Content starts

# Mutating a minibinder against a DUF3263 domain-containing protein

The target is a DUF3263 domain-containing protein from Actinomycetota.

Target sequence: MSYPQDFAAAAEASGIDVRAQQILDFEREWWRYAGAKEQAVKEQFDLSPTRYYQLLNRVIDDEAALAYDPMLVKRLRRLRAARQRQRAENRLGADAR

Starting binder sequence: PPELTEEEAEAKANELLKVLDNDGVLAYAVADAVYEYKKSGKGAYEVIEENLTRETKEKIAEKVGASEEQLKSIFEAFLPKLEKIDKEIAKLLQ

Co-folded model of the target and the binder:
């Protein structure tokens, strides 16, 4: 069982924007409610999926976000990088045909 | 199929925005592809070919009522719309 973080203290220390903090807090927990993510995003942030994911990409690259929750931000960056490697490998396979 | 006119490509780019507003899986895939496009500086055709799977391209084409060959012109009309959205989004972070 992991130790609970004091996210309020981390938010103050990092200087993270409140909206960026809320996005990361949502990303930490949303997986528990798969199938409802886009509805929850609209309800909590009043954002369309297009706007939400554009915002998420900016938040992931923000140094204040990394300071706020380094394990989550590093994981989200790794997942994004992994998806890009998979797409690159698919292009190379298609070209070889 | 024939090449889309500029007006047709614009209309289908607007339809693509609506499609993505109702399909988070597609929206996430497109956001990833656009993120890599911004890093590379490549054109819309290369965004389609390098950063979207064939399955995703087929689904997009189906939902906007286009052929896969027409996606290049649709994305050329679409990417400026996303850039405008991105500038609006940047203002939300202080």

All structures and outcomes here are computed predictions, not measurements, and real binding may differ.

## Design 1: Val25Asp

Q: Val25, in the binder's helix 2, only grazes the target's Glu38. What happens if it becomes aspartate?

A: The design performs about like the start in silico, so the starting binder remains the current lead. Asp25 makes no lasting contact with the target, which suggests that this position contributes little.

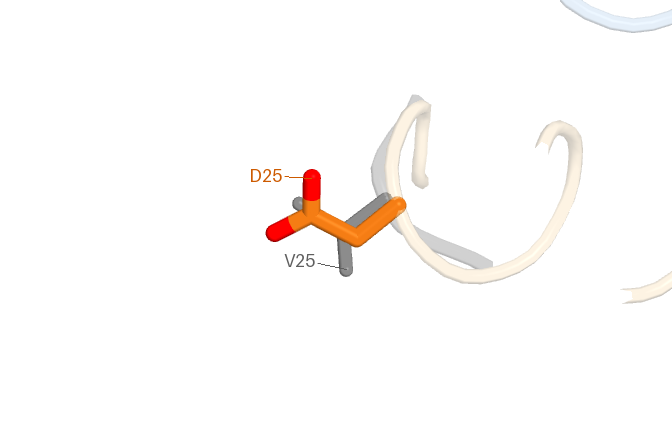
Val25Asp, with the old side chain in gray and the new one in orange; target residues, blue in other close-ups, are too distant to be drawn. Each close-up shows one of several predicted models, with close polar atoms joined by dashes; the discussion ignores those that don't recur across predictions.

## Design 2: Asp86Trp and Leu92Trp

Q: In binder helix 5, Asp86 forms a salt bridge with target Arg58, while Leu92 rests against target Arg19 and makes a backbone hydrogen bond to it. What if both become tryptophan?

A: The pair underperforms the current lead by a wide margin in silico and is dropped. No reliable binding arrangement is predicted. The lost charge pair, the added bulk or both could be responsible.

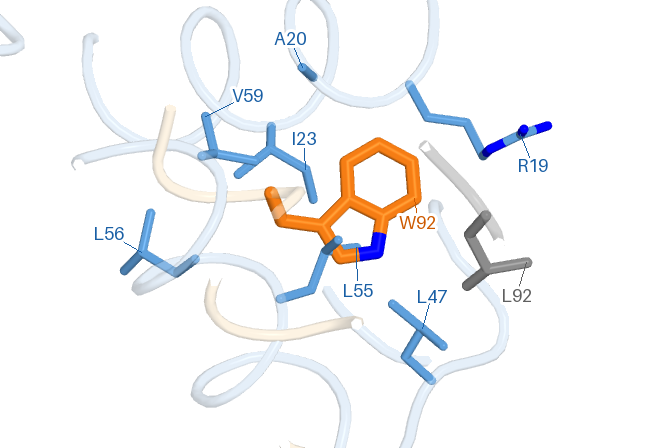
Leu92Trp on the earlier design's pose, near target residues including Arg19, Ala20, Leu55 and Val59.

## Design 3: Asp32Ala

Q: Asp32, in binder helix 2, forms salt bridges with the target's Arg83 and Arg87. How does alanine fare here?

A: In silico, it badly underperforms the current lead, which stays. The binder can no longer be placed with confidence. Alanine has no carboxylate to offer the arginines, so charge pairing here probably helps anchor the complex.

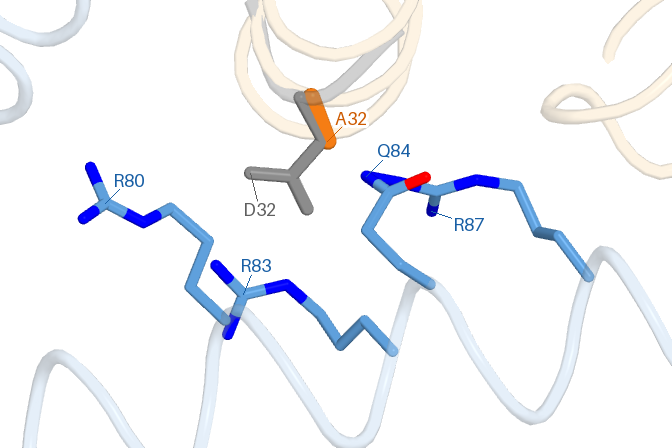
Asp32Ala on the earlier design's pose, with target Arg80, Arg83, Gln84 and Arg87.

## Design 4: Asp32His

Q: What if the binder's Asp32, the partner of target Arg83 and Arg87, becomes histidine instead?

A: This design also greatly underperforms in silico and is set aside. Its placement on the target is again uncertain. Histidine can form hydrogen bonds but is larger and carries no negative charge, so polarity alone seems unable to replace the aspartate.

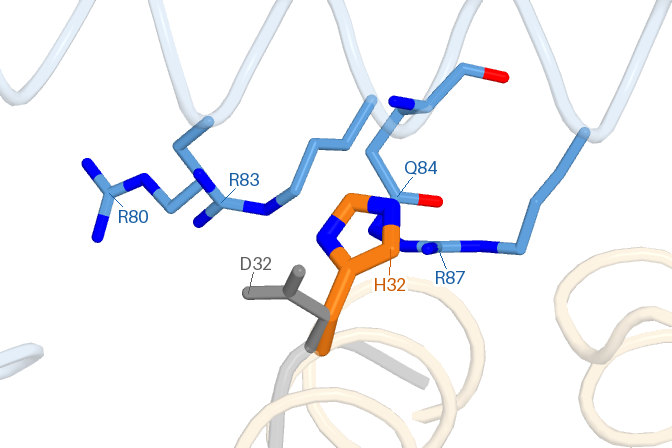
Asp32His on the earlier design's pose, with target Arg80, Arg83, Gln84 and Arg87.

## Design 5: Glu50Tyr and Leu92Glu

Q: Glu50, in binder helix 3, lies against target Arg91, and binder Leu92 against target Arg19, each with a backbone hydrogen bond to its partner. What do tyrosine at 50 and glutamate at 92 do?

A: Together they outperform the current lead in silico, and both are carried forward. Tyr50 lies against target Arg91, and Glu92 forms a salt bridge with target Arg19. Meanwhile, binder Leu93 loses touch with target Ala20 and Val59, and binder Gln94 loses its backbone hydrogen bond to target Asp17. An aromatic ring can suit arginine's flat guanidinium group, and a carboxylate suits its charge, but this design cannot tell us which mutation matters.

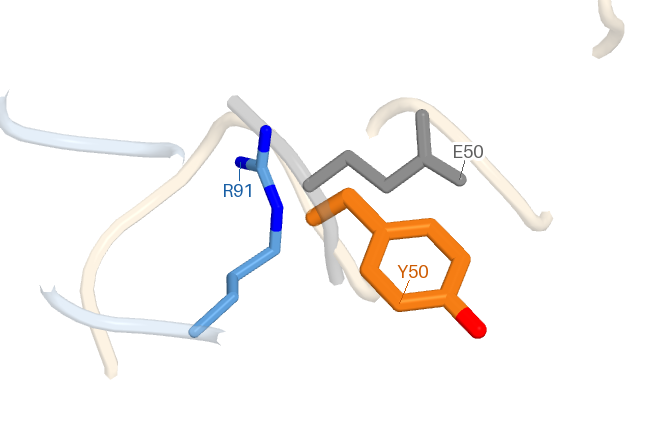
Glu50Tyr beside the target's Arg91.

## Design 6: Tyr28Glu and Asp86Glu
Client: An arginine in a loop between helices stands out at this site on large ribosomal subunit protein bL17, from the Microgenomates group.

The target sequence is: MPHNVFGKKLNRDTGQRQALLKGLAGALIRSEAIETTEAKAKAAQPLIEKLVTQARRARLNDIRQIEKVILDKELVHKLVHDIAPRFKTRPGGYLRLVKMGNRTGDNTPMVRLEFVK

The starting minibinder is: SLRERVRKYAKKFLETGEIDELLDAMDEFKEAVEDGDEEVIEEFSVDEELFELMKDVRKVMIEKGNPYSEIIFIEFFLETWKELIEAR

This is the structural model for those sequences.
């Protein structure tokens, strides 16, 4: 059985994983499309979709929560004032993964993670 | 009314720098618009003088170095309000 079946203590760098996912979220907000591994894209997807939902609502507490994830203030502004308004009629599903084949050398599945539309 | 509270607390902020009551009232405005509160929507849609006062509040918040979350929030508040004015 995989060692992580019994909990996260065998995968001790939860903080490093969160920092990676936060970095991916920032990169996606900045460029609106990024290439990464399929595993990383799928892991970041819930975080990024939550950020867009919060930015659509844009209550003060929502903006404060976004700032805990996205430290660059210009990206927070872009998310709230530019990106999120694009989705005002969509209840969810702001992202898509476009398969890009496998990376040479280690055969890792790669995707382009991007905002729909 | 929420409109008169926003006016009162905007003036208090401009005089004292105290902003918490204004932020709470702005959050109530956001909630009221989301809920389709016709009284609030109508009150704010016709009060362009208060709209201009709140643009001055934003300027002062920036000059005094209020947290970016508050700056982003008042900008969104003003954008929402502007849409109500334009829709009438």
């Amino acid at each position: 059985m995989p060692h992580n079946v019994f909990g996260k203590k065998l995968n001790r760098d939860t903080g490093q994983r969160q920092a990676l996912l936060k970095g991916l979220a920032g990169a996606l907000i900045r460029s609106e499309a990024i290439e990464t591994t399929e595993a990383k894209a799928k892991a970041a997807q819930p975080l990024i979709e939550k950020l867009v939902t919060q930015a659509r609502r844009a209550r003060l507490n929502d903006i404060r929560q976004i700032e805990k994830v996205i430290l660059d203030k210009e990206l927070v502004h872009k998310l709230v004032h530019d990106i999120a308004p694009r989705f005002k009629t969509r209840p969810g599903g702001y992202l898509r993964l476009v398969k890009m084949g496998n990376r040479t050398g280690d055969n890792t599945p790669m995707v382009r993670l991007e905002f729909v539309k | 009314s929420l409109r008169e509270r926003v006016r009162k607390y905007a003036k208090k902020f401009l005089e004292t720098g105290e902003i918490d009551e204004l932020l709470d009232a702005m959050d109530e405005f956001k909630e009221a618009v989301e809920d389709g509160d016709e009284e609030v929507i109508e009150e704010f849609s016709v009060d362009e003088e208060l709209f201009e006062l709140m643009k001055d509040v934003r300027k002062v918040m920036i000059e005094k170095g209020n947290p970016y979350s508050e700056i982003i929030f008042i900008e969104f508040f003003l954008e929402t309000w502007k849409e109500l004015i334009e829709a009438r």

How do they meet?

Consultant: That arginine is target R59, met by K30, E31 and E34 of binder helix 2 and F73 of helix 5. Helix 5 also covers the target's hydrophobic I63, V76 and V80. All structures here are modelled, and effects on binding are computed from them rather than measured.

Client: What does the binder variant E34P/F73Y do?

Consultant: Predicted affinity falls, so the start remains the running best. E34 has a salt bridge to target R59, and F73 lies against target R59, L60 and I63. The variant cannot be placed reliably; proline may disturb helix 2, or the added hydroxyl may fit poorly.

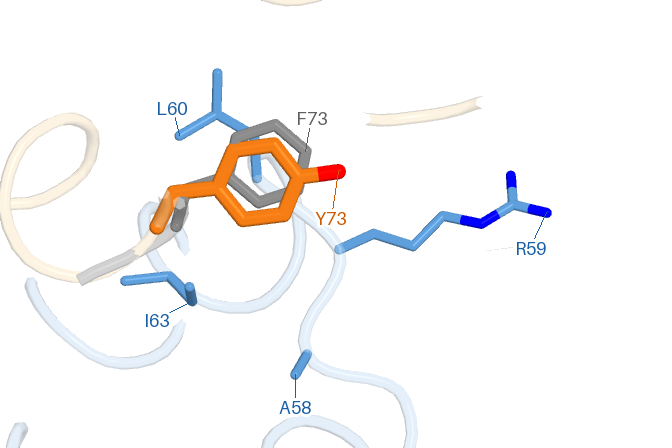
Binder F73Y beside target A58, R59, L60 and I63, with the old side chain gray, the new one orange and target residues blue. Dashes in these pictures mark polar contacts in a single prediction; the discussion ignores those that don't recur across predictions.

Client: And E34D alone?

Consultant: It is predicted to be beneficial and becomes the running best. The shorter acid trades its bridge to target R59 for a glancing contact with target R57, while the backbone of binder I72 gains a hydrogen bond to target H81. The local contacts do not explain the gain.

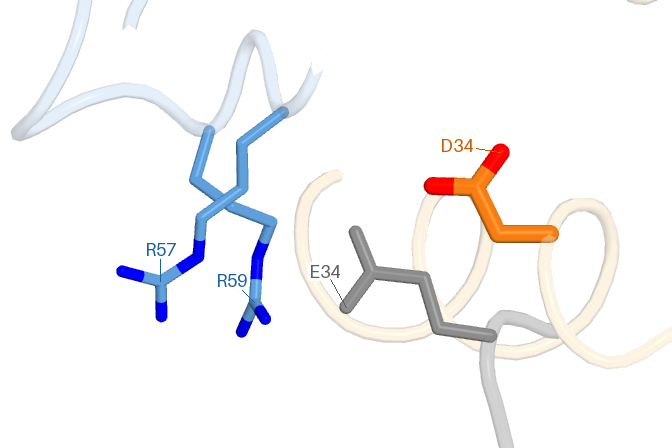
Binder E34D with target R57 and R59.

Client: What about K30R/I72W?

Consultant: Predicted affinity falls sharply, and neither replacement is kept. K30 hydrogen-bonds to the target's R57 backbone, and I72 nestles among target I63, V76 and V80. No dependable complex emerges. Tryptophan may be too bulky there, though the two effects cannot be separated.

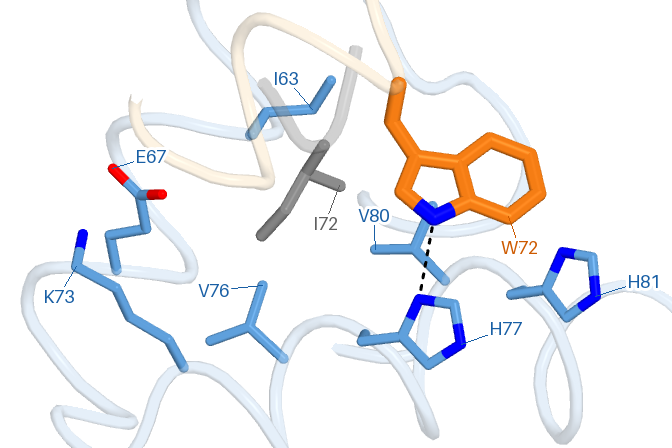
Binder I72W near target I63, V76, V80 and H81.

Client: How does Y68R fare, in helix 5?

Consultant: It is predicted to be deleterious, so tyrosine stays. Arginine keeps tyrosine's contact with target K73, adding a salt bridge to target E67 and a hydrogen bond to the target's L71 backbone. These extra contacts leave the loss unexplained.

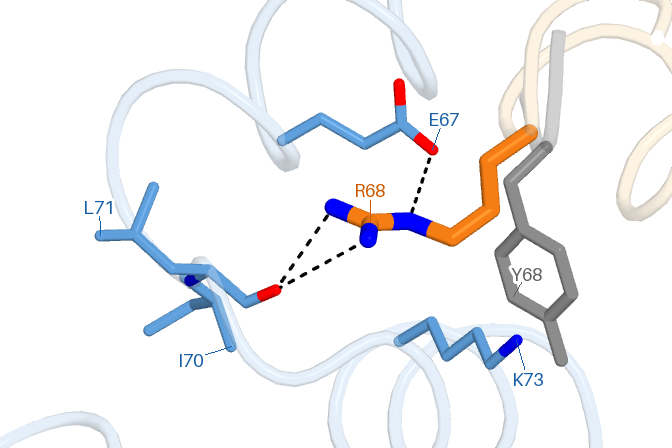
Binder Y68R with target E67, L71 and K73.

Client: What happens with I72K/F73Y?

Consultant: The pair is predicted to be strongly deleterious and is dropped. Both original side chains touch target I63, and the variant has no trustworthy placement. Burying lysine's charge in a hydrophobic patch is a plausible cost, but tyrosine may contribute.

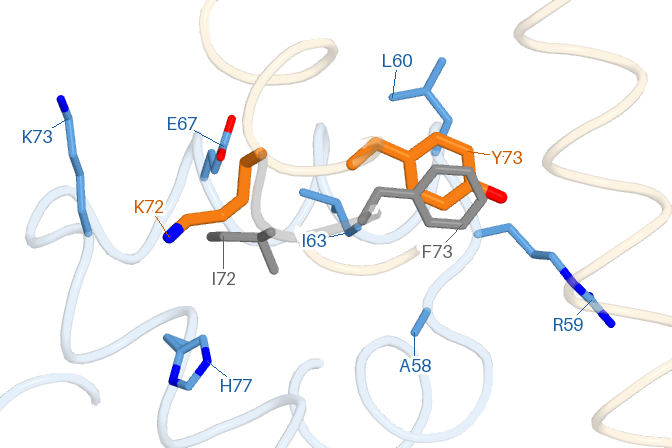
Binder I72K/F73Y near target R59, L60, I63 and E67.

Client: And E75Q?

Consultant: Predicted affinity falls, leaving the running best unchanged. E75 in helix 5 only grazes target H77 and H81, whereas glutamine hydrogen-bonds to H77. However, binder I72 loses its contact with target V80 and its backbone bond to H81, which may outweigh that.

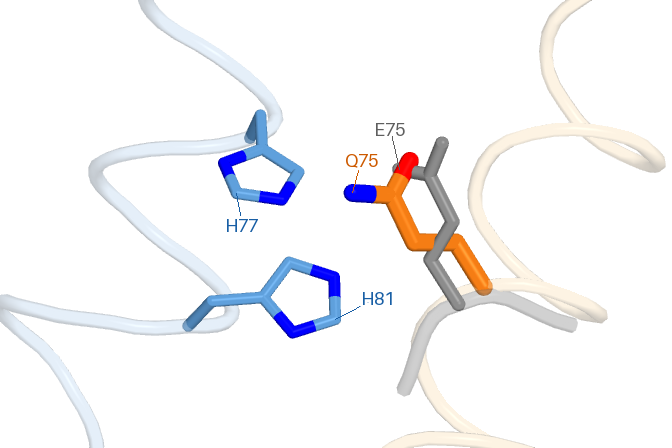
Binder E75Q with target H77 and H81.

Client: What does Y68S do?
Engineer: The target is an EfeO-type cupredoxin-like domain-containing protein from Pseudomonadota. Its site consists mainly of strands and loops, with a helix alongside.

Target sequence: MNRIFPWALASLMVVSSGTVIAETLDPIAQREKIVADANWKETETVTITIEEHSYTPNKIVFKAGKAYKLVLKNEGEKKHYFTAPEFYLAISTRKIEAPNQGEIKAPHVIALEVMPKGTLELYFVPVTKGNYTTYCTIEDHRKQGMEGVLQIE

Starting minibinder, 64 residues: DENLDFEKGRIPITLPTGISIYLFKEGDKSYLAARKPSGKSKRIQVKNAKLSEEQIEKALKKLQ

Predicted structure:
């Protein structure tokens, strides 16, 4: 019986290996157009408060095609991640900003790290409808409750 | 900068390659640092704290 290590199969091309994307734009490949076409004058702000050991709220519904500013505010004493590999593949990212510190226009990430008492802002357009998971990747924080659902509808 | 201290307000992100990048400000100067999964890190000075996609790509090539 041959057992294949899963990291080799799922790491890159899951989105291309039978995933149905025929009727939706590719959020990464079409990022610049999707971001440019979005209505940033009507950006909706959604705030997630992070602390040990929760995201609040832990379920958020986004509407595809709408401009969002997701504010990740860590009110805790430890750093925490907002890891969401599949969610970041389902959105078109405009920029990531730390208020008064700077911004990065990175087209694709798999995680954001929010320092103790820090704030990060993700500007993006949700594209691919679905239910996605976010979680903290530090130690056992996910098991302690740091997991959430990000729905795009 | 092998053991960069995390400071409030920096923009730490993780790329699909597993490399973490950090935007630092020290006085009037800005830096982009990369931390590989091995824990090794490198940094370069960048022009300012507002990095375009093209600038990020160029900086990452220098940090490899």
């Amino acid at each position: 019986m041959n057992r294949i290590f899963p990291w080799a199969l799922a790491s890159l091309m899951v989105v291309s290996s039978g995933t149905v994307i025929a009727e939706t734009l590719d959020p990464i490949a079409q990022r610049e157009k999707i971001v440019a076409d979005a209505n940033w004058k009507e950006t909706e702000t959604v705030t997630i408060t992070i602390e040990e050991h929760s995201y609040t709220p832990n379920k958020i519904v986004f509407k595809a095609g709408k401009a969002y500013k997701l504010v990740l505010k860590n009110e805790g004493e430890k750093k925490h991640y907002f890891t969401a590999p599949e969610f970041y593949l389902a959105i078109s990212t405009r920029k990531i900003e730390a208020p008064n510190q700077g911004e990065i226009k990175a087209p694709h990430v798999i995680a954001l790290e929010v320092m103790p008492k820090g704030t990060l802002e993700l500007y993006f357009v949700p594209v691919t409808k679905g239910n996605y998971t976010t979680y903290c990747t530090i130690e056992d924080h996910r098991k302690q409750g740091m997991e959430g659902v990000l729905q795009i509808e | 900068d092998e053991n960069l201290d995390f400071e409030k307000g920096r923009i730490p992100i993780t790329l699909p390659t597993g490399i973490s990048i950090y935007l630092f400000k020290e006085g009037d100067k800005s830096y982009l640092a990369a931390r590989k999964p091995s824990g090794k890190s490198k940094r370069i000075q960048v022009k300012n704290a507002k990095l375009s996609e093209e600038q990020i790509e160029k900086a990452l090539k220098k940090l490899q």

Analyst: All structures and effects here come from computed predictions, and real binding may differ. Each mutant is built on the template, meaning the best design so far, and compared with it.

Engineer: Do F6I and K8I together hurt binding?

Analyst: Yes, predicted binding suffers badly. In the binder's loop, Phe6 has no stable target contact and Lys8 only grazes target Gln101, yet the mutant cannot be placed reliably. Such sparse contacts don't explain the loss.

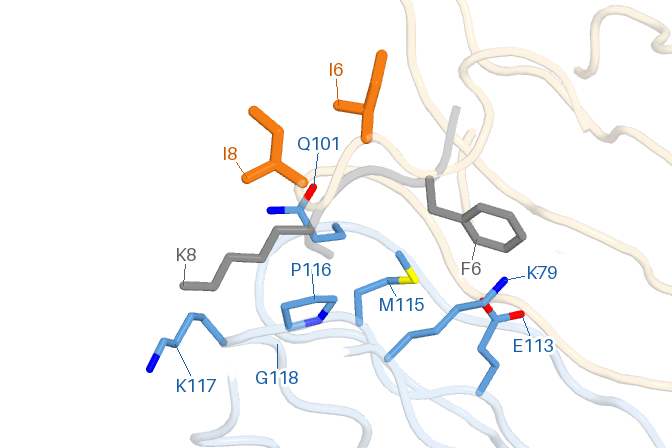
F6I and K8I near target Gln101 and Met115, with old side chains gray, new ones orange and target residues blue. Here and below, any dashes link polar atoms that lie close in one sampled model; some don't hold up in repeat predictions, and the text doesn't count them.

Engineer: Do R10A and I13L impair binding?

Content ends

» **Problem to work on**: In the listing above, find the line with "A: In silico, it" and the line with "This is the". Set down exactly those lines and everything between them, skipping pictures.

» **Output for this task**:
A: In silico, it badly underperforms the current lead, which stays. The binder can no longer be placed with confidence. Alanine has no carboxylate to offer the arginines, so charge pairing here probably helps anchor the complex.

Asp32Ala on the earlier design's pose, with target Arg80, Arg83, Gln84 and Arg87.

## Design 4: Asp32His

Q: What if the binder's Asp32, the partner of target Arg83 and Arg87, becomes histidine instead?

A: This design also greatly underperforms in silico and is set aside. Its placement on the target is again uncertain. Histidine can form hydrogen bonds but is larger and carries no negative charge, so polarity alone seems unable to replace the aspartate.

Asp32His on the earlier design's pose, with target Arg80, Arg83, Gln84 and Arg87.

## Design 5: Glu50Tyr and Leu92Glu

Q: Glu50, in binder helix 3, lies against target Arg91, and binder Leu92 against target Arg19, each with a backbone hydrogen bond to its partner. What do tyrosine at 50 and glutamate at 92 do?

A: Together they outperform the current lead in silico, and both are carried forward. Tyr50 lies against target Arg91, and Glu92 forms a salt bridge with target Arg19. Meanwhile, binder Leu93 loses touch with target Ala20 and Val59, and binder Gln94 loses its backbone hydrogen bond to target Asp17. An aromatic ring can suit arginine's flat guanidinium group, and a carboxylate suits its charge, but this design cannot tell us which mutation matters.

Glu50Tyr beside the target's Arg91.

## Design 6: Tyr28Glu and Asp86Glu
Client: An arginine in a loop between helices stands out at this site on large ribosomal subunit protein bL17, from the Microgenomates group.

The target sequence is: MPHNVFGKKLNRDTGQRQALLKGLAGALIRSEAIETTEAKAKAAQPLIEKLVTQARRARLNDIRQIEKVILDKELVHKLVHDIAPRFKTRPGGYLRLVKMGNRTGDNTPMVRLEFVK

The starting minibinder is: SLRERVRKYAKKFLETGEIDELLDAMDEFKEAVEDGDEEVIEEFSVDEELFELMKDVRKVMIEKGNPYSEIIFIEFFLETWKELIEAR

This is the structural model for those sequences.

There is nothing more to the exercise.